My friend and I () are pleased to announce the release of (0.1.0): a new Shiny application (and Shiny gadget) for creating interactive cluster heatmaps. shinyHeatmaply is based on the R package which strives to make it easy as possible to create interactive cluster .
The app introduces a functionality that a self contained copy of the htmlwidget as an html file with your data and specifications you set from the UI, so it can be embedded in webpages, blogposts and online web appendices for academic publications.
You can see some of ‘s capabilities in the following 40 seconds video:
Running the app/gadget
The application has an import interface as part of the application which currently supports csv, txt, tab, xls, xlsx, rd, rda. You can start the app using:
library(shiny) library(heatmaply) # If you didn't get shinyHeatmaply yet, you can run it through github: # runGitHub("yonicd/shinyHeatmaply",subdir = 'inst/shinyapp') # or just use your locally installed package: library(shinyHeatmaply) runApp(system.file("shinyapp", package = "shinyHeatmaply"))

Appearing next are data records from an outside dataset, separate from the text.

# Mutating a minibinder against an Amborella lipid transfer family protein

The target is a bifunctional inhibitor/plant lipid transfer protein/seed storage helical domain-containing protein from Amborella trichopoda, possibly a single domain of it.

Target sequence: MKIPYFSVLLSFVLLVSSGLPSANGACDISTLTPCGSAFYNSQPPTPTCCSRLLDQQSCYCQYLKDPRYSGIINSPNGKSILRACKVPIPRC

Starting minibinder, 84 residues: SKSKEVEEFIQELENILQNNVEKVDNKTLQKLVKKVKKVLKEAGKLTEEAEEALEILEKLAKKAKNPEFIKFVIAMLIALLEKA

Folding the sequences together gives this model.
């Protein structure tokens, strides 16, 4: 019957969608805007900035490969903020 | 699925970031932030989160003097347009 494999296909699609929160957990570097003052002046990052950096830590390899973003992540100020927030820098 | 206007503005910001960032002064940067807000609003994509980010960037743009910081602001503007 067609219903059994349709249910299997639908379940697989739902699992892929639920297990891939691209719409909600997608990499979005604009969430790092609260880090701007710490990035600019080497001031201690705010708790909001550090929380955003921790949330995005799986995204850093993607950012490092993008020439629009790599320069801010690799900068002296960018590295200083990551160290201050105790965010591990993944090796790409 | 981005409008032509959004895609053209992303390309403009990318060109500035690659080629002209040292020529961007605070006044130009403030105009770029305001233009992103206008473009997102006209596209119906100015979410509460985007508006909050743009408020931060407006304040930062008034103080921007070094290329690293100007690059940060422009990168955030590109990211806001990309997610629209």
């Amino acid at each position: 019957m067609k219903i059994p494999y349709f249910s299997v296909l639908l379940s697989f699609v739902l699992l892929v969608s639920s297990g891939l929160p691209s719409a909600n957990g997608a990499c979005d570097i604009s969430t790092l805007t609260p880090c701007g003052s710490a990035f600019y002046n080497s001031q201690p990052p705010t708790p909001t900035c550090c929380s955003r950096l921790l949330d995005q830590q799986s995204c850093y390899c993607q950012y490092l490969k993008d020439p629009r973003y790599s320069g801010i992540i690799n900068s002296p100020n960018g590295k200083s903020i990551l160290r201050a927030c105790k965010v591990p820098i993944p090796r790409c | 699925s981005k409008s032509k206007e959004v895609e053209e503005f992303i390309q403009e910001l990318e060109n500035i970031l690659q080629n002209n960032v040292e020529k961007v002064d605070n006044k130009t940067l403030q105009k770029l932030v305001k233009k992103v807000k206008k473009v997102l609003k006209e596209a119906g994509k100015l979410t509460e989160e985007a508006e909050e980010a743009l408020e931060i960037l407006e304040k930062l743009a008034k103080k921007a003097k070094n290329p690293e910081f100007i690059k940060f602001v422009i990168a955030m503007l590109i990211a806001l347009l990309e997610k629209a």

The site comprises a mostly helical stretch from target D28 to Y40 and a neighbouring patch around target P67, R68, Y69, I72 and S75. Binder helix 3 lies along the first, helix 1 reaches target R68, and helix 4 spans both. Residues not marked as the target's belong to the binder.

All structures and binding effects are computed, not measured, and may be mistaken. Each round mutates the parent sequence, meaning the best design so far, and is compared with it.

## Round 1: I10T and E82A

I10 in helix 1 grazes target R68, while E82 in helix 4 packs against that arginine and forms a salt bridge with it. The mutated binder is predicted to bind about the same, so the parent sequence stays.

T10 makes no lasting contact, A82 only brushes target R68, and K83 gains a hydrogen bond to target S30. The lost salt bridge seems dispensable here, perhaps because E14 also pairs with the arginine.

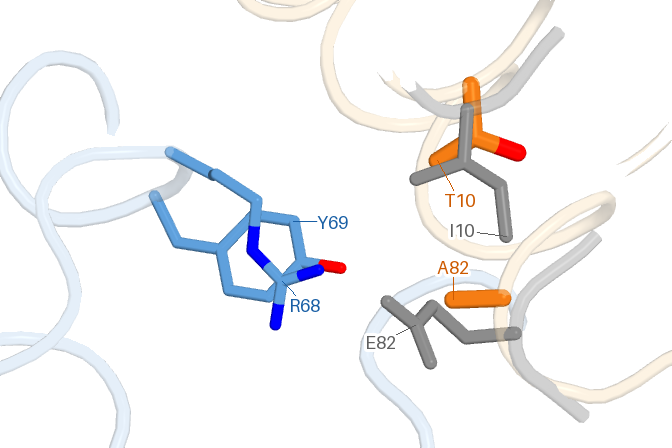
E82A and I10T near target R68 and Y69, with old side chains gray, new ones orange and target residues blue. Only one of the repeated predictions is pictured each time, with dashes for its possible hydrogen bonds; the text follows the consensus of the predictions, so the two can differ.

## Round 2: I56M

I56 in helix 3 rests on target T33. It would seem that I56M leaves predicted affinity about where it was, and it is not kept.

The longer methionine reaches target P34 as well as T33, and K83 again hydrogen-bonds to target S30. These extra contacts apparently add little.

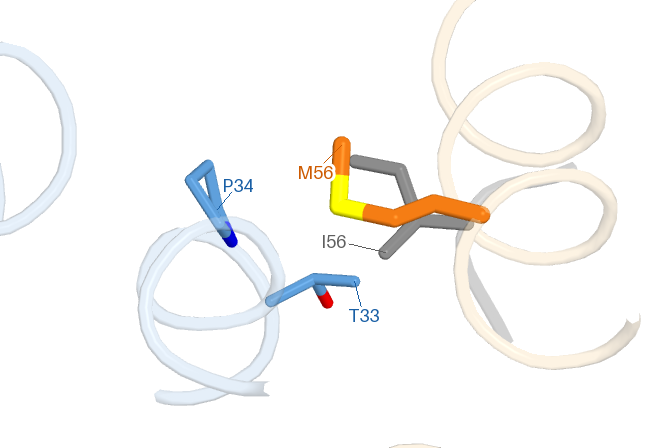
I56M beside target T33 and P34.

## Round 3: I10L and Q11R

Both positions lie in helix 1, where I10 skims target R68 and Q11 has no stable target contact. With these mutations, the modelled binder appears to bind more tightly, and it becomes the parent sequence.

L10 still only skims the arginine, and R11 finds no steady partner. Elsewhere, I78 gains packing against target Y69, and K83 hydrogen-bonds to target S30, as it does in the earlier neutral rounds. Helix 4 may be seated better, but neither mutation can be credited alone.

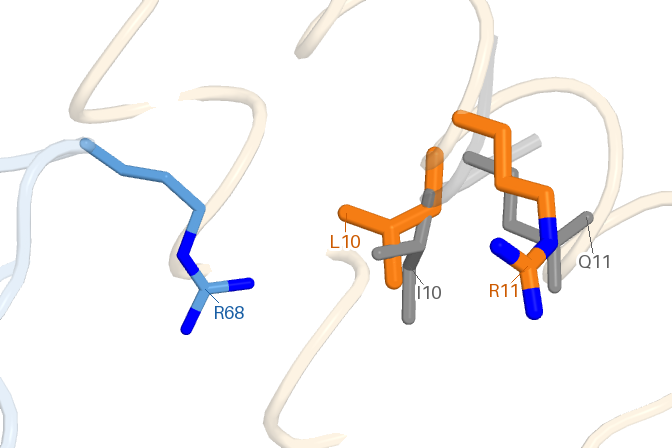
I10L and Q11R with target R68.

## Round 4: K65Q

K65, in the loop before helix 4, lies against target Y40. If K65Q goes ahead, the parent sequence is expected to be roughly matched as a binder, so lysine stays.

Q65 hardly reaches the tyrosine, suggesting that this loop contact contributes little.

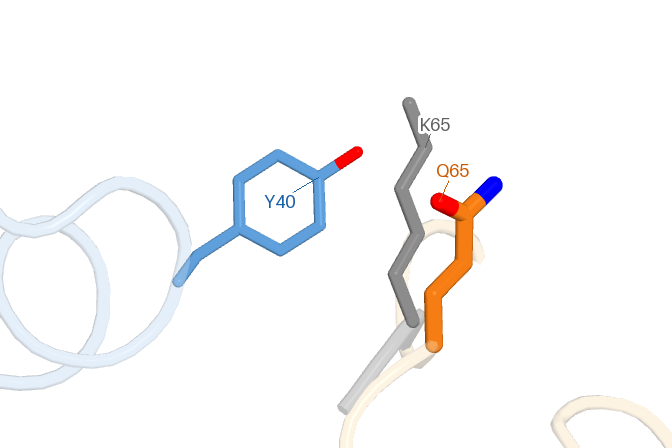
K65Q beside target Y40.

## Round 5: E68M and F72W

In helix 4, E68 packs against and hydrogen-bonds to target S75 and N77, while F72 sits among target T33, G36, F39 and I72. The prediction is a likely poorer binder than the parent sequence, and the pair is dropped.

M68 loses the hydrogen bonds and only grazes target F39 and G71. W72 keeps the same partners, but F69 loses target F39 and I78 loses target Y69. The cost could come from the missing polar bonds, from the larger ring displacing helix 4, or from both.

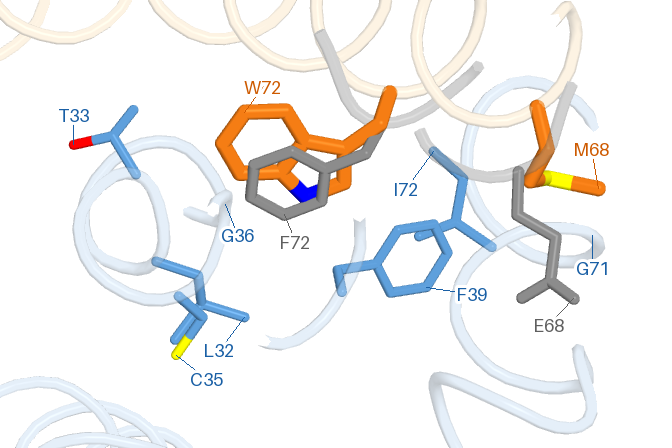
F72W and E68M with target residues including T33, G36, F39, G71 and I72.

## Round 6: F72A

The gadget is called from the R console and accepts input arguments. The object defined as the input to the shinyHeatmaply gadget is a data.frame or a list of data.frames. You can start it using the following code:
library(shinyHeatmaply) #single data.frame data(mtcars) launch_heatmaply(mtcars) #list data(iris) launch_heatmaply(list('Example1'=mtcars,'Example2'=iris))
牵手常德棋牌官方下载You can see an example of . Or view the following iframe:
We would love to get your feedback!
For or feature requests, please visit the .
Post post credit:牵手常德棋牌官方下载 shinyHeatmaply was made thanks to the dedication of , and based on recent features added to heatmaply by . I am very grateful to them both. This could also not be made possible by the amazing work of the RStudio’s team on , and of on . And lastly, to my adviser for his support and advices.